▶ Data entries
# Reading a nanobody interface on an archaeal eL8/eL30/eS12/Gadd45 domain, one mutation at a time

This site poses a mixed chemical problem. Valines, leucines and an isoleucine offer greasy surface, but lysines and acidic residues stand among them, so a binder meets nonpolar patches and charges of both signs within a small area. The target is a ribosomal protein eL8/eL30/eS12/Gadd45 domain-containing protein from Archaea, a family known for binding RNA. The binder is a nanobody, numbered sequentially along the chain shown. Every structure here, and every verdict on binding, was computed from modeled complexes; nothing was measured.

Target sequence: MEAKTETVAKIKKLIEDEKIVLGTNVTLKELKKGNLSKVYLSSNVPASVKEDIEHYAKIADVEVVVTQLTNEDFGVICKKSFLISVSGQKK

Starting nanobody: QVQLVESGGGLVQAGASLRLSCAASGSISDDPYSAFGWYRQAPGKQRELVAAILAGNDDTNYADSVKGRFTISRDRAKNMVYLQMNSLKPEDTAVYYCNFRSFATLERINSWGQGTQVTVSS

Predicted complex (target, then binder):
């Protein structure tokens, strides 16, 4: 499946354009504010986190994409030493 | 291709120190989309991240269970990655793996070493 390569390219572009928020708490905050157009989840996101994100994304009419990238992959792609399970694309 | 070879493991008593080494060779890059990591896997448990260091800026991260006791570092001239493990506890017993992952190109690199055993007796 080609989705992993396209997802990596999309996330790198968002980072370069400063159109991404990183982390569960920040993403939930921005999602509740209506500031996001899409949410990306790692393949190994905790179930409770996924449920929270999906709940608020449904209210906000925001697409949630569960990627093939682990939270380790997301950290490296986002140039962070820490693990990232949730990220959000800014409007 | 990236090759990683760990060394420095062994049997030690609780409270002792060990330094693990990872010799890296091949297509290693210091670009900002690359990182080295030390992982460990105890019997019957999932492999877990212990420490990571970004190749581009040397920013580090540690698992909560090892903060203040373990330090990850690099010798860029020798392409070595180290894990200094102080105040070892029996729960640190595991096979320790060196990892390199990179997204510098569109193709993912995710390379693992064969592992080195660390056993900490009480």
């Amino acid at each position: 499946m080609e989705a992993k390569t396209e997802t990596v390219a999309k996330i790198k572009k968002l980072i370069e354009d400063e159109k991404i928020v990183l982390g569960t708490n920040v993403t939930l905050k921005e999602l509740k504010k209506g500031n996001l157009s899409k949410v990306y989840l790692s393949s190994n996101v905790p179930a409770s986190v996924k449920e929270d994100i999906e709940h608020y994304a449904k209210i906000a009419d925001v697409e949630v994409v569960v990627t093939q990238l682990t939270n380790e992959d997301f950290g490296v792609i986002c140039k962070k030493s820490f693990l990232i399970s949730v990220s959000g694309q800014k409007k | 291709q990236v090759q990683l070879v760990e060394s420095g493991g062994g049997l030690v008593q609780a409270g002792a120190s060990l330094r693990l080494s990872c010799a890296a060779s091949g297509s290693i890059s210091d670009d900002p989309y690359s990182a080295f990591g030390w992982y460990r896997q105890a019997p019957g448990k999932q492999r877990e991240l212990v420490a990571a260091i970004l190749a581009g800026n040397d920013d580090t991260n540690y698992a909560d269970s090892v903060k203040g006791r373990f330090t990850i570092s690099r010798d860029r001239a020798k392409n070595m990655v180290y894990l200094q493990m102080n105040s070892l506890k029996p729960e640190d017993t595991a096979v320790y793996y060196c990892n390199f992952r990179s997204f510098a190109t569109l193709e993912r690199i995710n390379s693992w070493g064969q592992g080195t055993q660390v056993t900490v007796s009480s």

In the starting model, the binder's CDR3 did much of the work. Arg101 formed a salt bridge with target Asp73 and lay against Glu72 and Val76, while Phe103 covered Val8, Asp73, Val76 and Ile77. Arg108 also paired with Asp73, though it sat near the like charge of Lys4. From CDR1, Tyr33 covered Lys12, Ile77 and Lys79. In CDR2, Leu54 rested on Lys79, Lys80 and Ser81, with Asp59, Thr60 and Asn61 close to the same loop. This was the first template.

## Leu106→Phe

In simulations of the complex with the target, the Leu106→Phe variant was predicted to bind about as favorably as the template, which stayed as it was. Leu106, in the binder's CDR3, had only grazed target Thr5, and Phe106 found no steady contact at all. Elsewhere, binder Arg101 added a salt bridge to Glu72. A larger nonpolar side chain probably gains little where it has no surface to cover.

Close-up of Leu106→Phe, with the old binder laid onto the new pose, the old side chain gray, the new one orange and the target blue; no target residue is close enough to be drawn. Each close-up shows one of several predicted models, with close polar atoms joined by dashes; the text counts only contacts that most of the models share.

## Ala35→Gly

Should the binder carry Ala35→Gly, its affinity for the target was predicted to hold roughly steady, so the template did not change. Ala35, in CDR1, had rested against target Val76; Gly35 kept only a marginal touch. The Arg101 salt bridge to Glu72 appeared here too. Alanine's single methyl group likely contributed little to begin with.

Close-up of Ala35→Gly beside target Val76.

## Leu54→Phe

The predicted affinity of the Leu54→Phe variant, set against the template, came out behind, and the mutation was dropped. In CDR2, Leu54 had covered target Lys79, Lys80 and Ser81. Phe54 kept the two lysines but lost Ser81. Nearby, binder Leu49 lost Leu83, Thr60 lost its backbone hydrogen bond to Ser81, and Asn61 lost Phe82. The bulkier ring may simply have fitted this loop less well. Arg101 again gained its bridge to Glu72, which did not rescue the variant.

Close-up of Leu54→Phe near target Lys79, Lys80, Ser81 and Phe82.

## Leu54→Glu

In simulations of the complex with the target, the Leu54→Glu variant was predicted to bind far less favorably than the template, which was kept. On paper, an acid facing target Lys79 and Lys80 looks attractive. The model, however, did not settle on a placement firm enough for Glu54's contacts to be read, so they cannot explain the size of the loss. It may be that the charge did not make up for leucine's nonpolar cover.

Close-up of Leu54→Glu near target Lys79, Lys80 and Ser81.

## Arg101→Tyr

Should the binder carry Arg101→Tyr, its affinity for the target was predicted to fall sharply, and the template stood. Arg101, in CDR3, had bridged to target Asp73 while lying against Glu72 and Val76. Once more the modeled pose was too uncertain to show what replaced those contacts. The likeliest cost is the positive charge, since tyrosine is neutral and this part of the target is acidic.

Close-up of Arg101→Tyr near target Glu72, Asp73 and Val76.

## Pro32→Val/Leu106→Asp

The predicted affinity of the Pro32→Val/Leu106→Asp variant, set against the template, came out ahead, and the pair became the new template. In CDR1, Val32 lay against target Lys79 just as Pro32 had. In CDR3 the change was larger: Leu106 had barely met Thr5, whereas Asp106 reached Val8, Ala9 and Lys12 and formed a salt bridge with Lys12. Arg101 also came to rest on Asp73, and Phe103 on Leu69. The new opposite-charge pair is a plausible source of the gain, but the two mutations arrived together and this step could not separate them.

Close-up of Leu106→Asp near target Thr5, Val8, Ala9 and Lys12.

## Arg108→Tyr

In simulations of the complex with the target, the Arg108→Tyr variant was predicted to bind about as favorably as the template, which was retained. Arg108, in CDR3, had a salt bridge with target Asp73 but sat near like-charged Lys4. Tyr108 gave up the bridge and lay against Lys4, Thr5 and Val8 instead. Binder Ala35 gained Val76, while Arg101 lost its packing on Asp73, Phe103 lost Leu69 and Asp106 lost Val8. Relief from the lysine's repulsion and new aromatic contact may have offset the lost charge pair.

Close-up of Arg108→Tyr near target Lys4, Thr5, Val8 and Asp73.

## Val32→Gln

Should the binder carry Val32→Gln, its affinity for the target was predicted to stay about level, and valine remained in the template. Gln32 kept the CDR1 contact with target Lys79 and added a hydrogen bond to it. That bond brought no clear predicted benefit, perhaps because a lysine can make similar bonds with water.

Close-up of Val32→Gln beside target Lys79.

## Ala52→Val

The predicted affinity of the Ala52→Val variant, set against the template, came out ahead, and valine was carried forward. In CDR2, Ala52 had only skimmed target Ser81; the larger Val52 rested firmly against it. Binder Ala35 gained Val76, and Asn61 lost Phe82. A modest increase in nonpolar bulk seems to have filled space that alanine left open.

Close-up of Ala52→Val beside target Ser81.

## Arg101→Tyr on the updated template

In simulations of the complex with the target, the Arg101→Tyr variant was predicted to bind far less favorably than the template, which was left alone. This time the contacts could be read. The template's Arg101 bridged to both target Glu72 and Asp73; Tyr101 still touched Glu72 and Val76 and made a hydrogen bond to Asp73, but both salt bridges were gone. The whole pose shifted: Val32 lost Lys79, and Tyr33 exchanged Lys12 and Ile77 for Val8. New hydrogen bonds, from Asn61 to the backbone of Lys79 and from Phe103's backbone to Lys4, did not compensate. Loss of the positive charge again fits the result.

▶ EXERCISE DETAILS
Retype, exactly and in full, the lines above from the one containing "Close-up of Arg101→Tyr" through the one containing "## Arg101→Tyr on the updated template".

▶ WRITTEN RESPONSE
Close-up of Arg101→Tyr near target Glu72, Asp73 and Val76.

## Pro32→Val/Leu106→Asp

The predicted affinity of the Pro32→Val/Leu106→Asp variant, set against the template, came out ahead, and the pair became the new template. In CDR1, Val32 lay against target Lys79 just as Pro32 had. In CDR3 the change was larger: Leu106 had barely met Thr5, whereas Asp106 reached Val8, Ala9 and Lys12 and formed a salt bridge with Lys12. Arg101 also came to rest on Asp73, and Phe103 on Leu69. The new opposite-charge pair is a plausible source of the gain, but the two mutations arrived together and this step could not separate them.

Close-up of Leu106→Asp near target Thr5, Val8, Ala9 and Lys12.

## Arg108→Tyr

In simulations of the complex with the target, the Arg108→Tyr variant was predicted to bind about as favorably as the template, which was retained. Arg108, in CDR3, had a salt bridge with target Asp73 but sat near like-charged Lys4. Tyr108 gave up the bridge and lay against Lys4, Thr5 and Val8 instead. Binder Ala35 gained Val76, while Arg101 lost its packing on Asp73, Phe103 lost Leu69 and Asp106 lost Val8. Relief from the lysine's repulsion and new aromatic contact may have offset the lost charge pair.

Close-up of Arg108→Tyr near target Lys4, Thr5, Val8 and Asp73.

## Val32→Gln

Should the binder carry Val32→Gln, its affinity for the target was predicted to stay about level, and valine remained in the template. Gln32 kept the CDR1 contact with target Lys79 and added a hydrogen bond to it. That bond brought no clear predicted benefit, perhaps because a lysine can make similar bonds with water.

Close-up of Val32→Gln beside target Lys79.

## Ala52→Val

The predicted affinity of the Ala52→Val variant, set against the template, came out ahead, and valine was carried forward. In CDR2, Ala52 had only skimmed target Ser81; the larger Val52 rested firmly against it. Binder Ala35 gained Val76, and Asn61 lost Phe82. A modest increase in nonpolar bulk seems to have filled space that alanine left open.

Close-up of Ala52→Val beside target Ser81.

## Arg101→Tyr on the updated template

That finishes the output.